WINNER: Advertisers with a competitive market price CPC less than $1
Even more interestingly, the move from $1 to $2 is really just a PR move. Which, by the way, everyone has been eating up. Most people reacted with excitement, anyways. In reality, all this really does is cut the number of possible clicks in half.
With this move, non-profits are simply going to be bumping max CPC’s from $1 to $2. Instead of getting a maximum of 330 people on that monthly budget, you can now only get 165. After all, we’re working with a fixed-quantity supply situation. As I’ve shown in the previous discussion, quantity supplied is actually going to DECREASE with this move as well.

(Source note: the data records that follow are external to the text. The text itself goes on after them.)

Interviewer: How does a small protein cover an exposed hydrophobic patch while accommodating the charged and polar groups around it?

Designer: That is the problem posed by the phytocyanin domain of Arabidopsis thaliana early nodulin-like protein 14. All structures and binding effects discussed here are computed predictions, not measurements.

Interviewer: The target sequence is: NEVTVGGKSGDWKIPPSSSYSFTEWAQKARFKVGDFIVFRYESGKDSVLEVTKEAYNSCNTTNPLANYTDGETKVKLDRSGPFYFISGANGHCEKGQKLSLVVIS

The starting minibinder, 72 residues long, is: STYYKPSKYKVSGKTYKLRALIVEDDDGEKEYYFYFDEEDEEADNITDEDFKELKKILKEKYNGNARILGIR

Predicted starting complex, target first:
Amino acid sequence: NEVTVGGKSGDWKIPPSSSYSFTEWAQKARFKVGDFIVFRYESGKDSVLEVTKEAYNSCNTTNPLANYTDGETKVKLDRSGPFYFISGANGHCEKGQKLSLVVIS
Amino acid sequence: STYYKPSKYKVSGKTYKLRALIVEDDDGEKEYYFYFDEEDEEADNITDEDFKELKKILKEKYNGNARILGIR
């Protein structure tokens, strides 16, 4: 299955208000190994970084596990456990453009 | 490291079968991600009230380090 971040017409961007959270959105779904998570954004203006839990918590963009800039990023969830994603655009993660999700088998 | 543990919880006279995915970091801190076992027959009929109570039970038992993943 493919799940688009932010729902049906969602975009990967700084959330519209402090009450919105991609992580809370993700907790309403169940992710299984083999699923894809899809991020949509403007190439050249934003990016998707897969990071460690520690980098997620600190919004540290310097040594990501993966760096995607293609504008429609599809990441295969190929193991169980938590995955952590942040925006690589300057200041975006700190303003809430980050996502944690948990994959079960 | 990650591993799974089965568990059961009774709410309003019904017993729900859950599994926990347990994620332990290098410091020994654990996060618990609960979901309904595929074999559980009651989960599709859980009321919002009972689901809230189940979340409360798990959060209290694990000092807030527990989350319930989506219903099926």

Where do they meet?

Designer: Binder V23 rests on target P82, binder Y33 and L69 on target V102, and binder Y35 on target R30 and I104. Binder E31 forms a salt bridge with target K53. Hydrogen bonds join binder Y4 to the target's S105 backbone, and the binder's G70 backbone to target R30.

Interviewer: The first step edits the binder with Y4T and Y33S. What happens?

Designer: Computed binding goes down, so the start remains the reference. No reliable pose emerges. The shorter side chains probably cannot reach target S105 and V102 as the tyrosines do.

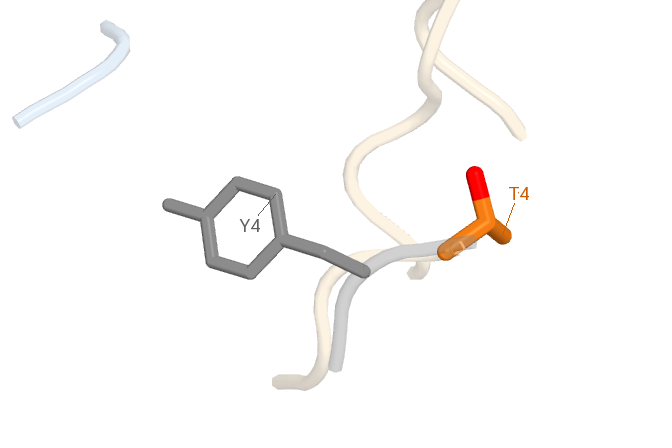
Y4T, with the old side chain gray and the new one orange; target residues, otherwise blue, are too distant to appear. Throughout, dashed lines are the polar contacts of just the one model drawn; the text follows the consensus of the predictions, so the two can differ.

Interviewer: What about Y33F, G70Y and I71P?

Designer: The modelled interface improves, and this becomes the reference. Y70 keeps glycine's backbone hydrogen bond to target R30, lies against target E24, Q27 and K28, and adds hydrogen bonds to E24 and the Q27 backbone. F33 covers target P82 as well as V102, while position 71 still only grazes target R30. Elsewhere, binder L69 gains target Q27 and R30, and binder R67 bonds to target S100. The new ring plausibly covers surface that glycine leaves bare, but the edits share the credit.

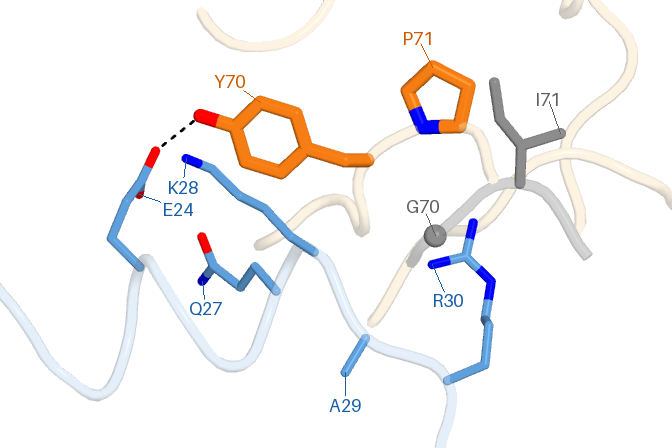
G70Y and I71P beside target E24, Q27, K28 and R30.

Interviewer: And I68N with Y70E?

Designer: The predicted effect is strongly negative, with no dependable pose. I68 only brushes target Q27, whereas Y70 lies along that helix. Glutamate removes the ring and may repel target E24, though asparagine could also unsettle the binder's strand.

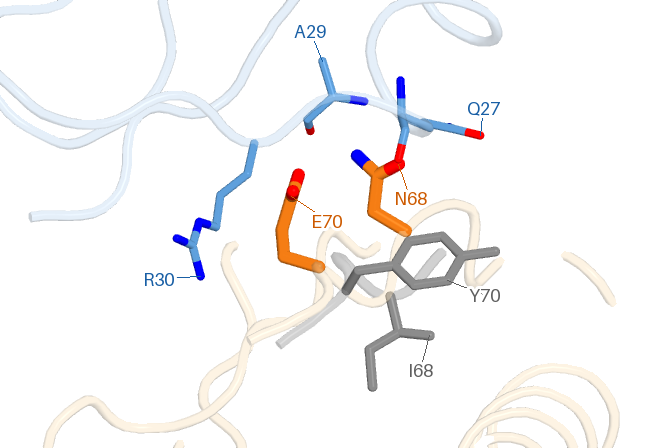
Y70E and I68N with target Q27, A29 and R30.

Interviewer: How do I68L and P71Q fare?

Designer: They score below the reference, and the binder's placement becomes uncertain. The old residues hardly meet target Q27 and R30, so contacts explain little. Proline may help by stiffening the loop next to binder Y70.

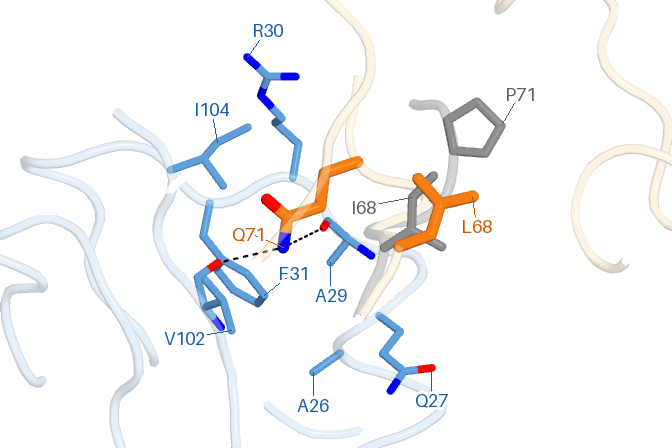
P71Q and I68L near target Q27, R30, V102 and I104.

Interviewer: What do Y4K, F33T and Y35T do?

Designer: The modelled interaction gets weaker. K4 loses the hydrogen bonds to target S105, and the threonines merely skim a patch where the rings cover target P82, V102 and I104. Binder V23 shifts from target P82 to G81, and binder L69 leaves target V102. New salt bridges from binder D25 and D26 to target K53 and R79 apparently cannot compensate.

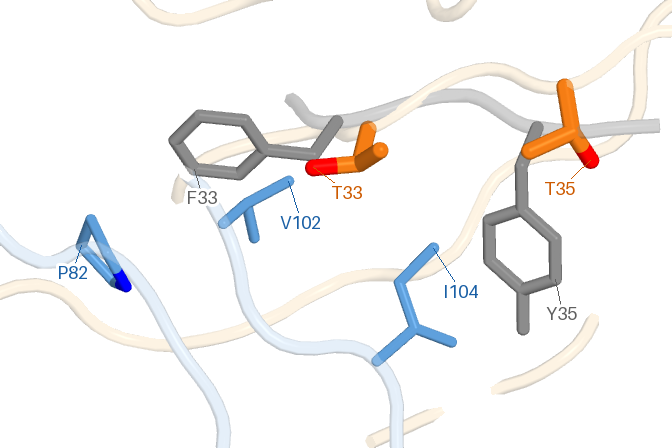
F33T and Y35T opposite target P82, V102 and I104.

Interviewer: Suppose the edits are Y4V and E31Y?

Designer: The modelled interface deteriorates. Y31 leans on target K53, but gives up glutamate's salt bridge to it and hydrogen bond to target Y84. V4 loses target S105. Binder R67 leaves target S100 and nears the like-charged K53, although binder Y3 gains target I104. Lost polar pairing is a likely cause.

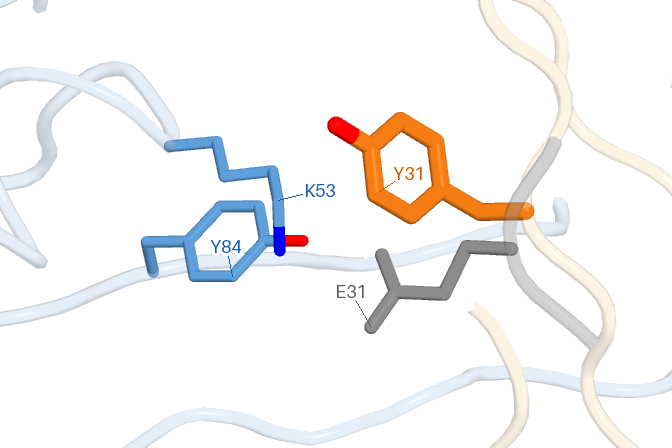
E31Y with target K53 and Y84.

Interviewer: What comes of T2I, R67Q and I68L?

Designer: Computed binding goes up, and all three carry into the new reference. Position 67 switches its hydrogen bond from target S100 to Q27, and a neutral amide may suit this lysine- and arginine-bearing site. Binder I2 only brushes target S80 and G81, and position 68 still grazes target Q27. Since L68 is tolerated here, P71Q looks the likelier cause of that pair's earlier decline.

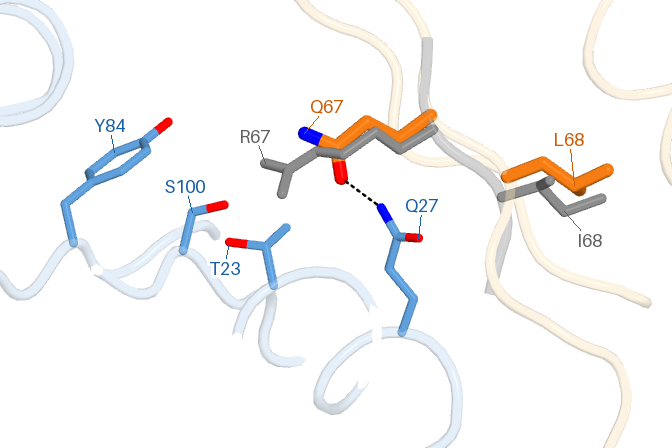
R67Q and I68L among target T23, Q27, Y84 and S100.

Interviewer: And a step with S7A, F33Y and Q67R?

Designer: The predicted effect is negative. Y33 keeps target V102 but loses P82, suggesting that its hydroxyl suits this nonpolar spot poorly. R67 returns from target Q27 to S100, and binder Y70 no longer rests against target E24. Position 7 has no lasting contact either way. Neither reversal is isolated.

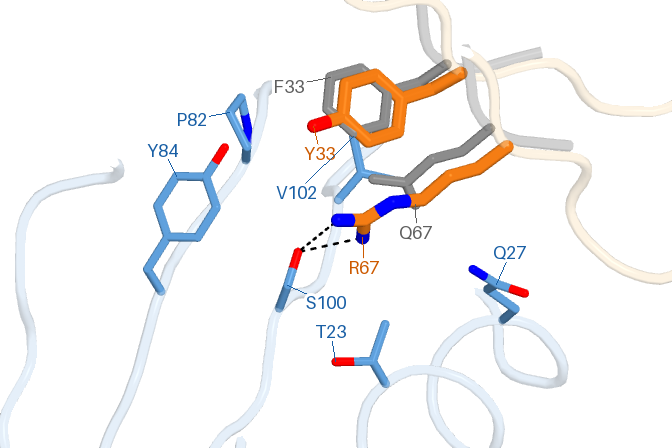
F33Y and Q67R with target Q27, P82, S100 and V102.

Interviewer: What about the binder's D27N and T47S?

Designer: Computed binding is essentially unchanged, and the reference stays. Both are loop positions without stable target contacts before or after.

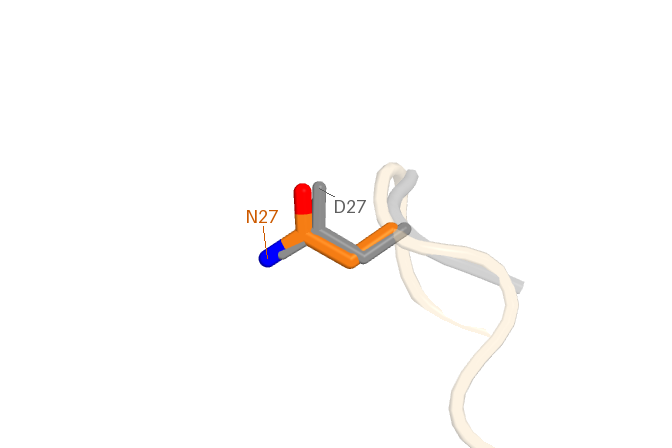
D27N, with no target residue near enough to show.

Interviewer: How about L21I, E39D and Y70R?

So, I guess you could say I’m not very excited about it.
But there’s good news!
When has economic analysis ever been right about anything!? I’d like to maintain my Friedmanian right to change my mind. Or, in other words, in staying true to economist form I’ve made a number of supportive assumptions. Enough that, if I were you and you are someone running campaigns for non-profits, I wouldn’t be tying rocks to my feet quite yet.
This analysis assumes:
- There is no value for non-profits if competitive market demand exists. Meaning either advertisers are using all available space, or that the space they are not using is worthless.
- It is true market value bidding, without artificial floors. In other words, “below minimum bid” does not exist on keywords between $1-2 and so new opportunities exist.
Those are the important ones that I can think of that can give you some hope. In other words, those assumptions don’t hold true, but I feel comfortable making them since I think they will have a fairly minor impact on results. And by fairly minor impact, I mean I’m writing a blog here people, not trying to get my Ph.D.
What Should Non-Profits Do?
You should do what you have been doing, but keep in mind there’s a good chance you’ll be competing more against other non-profits now. And that’s a level playing field. Make sure your ads are landing pages are optimized for keywords, as any competitive advantage in that area will help.
Also, keep in mind that you might be looking at more side ad placements on keywords, so adjust your strategy accordingly.